Whenever a line below includes the string "MIPNEVFEKIILERIRQESLREEGKFKYTAATPCLREELKLSILVEEVGEVAKCLNESQHGTHALEKELIQIMAVCLAWLESDSFR", show it.

_Data in this exercise_.
▬▬▬▬▬▬
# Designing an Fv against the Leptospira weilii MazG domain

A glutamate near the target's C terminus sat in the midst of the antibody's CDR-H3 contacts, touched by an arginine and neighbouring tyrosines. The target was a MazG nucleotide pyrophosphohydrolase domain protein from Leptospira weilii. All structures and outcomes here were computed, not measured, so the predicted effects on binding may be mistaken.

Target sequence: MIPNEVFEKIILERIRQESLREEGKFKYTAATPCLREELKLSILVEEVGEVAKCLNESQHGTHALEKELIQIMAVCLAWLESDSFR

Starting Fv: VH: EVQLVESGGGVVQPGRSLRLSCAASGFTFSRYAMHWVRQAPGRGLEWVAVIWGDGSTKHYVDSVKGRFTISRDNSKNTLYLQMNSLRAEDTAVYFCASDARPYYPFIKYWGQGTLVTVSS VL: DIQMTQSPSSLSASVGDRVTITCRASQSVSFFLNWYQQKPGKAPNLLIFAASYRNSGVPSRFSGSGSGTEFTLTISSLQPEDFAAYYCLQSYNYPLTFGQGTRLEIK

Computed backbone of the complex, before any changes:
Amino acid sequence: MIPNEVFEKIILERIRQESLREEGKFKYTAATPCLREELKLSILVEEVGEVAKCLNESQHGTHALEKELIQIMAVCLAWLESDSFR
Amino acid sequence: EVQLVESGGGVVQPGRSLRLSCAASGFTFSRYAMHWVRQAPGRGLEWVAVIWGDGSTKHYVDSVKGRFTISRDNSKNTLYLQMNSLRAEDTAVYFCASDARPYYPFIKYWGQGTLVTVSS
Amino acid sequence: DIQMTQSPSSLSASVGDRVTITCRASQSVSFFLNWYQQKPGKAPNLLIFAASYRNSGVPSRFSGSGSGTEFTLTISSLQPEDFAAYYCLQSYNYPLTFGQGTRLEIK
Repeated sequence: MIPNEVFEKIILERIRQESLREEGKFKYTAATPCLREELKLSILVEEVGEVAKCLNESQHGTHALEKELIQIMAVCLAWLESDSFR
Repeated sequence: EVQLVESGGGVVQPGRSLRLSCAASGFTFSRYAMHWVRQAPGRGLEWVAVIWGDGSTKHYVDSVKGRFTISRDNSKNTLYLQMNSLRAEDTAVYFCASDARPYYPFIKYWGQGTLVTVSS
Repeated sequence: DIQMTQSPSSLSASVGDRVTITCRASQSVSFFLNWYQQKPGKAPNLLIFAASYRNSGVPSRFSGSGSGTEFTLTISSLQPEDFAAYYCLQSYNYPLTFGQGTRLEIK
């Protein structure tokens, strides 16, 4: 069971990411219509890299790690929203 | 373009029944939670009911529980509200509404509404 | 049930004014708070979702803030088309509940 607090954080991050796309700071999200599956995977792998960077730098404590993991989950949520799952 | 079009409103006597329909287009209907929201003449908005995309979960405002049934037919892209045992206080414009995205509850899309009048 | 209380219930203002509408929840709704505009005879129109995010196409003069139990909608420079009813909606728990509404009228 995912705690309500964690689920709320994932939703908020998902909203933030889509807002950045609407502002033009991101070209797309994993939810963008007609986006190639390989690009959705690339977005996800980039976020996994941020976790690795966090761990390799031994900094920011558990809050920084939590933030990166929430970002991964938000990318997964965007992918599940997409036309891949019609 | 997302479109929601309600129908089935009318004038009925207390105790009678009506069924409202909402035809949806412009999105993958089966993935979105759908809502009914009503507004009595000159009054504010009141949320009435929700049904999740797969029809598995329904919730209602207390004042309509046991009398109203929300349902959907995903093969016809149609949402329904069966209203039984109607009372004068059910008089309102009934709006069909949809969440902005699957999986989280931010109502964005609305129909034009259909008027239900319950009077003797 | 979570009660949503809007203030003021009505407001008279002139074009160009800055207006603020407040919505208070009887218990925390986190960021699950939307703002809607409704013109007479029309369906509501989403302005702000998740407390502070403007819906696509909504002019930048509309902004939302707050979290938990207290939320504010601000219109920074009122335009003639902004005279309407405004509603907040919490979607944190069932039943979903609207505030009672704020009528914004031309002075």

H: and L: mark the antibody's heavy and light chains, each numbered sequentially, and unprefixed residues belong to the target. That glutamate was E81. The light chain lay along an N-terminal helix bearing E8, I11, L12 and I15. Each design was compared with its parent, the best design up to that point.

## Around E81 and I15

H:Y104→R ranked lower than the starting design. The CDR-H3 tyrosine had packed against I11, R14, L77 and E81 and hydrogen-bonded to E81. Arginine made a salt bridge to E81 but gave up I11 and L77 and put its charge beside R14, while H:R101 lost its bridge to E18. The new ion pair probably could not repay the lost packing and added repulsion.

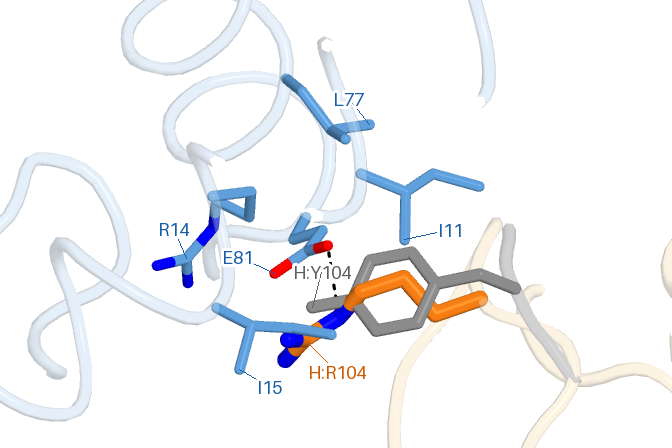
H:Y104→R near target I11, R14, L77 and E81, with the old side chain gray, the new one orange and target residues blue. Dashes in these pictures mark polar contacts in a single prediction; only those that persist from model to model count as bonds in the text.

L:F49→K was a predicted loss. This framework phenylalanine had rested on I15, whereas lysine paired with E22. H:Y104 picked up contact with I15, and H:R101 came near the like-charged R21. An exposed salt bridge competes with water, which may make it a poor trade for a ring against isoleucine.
▬▬▬▬▬▬
_Result of this exercise_.
Target sequence: MIPNEVFEKIILERIRQESLREEGKFKYTAATPCLREELKLSILVEEVGEVAKCLNESQHGTHALEKELIQIMAVCLAWLESDSFR
Amino acid sequence: MIPNEVFEKIILERIRQESLREEGKFKYTAATPCLREELKLSILVEEVGEVAKCLNESQHGTHALEKELIQIMAVCLAWLESDSFR
Repeated sequence: MIPNEVFEKIILERIRQESLREEGKFKYTAATPCLREELKLSILVEEVGEVAKCLNESQHGTHALEKELIQIMAVCLAWLESDSFR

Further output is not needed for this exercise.